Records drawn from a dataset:
-- Opening Marker --

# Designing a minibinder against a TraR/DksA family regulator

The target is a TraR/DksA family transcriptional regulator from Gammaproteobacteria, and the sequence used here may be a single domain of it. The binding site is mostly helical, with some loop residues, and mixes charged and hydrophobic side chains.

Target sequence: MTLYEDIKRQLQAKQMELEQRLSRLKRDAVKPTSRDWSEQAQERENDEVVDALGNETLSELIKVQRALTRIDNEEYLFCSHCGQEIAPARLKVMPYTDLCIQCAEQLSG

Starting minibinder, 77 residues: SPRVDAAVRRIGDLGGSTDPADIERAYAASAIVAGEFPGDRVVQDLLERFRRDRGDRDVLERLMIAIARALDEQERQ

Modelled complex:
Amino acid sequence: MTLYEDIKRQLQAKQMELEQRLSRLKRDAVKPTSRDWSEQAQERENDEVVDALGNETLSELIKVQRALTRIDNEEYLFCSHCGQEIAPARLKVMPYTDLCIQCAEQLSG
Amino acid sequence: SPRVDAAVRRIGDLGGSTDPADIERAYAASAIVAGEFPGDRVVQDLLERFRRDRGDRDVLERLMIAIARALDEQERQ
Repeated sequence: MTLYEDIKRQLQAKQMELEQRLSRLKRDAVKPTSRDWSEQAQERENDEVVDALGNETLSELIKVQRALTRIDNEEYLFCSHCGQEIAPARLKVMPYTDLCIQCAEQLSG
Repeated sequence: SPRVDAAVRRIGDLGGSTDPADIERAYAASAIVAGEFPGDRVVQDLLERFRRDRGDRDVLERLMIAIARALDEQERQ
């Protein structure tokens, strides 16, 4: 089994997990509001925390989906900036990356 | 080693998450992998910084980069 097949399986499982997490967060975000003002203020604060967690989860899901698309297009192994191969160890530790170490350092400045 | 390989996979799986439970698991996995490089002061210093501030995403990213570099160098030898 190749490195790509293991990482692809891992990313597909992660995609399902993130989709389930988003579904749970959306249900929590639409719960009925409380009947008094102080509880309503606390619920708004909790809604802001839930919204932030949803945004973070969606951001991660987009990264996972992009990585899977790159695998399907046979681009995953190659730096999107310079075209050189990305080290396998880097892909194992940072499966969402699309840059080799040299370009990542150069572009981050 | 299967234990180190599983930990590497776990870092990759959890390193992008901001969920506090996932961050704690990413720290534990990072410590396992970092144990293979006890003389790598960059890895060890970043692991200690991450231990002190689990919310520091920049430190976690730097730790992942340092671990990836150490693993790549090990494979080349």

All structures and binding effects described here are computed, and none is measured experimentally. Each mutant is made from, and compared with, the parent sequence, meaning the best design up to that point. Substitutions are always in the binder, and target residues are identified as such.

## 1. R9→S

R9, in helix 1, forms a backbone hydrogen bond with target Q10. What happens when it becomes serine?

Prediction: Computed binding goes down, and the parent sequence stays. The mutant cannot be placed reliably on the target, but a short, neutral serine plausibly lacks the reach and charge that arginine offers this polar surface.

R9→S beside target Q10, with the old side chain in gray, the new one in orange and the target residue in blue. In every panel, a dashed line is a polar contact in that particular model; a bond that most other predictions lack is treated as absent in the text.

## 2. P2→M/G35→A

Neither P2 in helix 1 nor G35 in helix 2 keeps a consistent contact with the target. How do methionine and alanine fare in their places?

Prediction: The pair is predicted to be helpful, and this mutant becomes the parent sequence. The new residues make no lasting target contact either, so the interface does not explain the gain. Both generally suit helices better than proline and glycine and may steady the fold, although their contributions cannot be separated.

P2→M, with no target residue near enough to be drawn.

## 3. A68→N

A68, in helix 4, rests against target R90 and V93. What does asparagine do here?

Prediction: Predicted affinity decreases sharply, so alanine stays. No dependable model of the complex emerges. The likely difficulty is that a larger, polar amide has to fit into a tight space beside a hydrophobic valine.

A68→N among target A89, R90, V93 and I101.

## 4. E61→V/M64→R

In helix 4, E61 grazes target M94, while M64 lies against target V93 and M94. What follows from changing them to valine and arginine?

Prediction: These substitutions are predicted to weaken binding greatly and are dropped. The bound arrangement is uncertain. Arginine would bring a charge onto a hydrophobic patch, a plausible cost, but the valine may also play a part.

-- Closing Marker --

## Exercise
The line above containing "## 3. A68→N", the line containing "In helix 4, E61", and every line between them are to be transcribed exactly; no other line is wanted.

## Task result
## 3. A68→N

A68, in helix 4, rests against target R90 and V93. What does asparagine do here?

Prediction: Predicted affinity decreases sharply, so alanine stays. No dependable model of the complex emerges. The likely difficulty is that a larger, polar amide has to fit into a tight space beside a hydrophobic valine.

A68→N among target A89, R90, V93 and I101.

## 4. E61→V/M64→R

In helix 4, E61 grazes target M94, while M64 lies against target V93 and M94. What follows from changing them to valine and arginine?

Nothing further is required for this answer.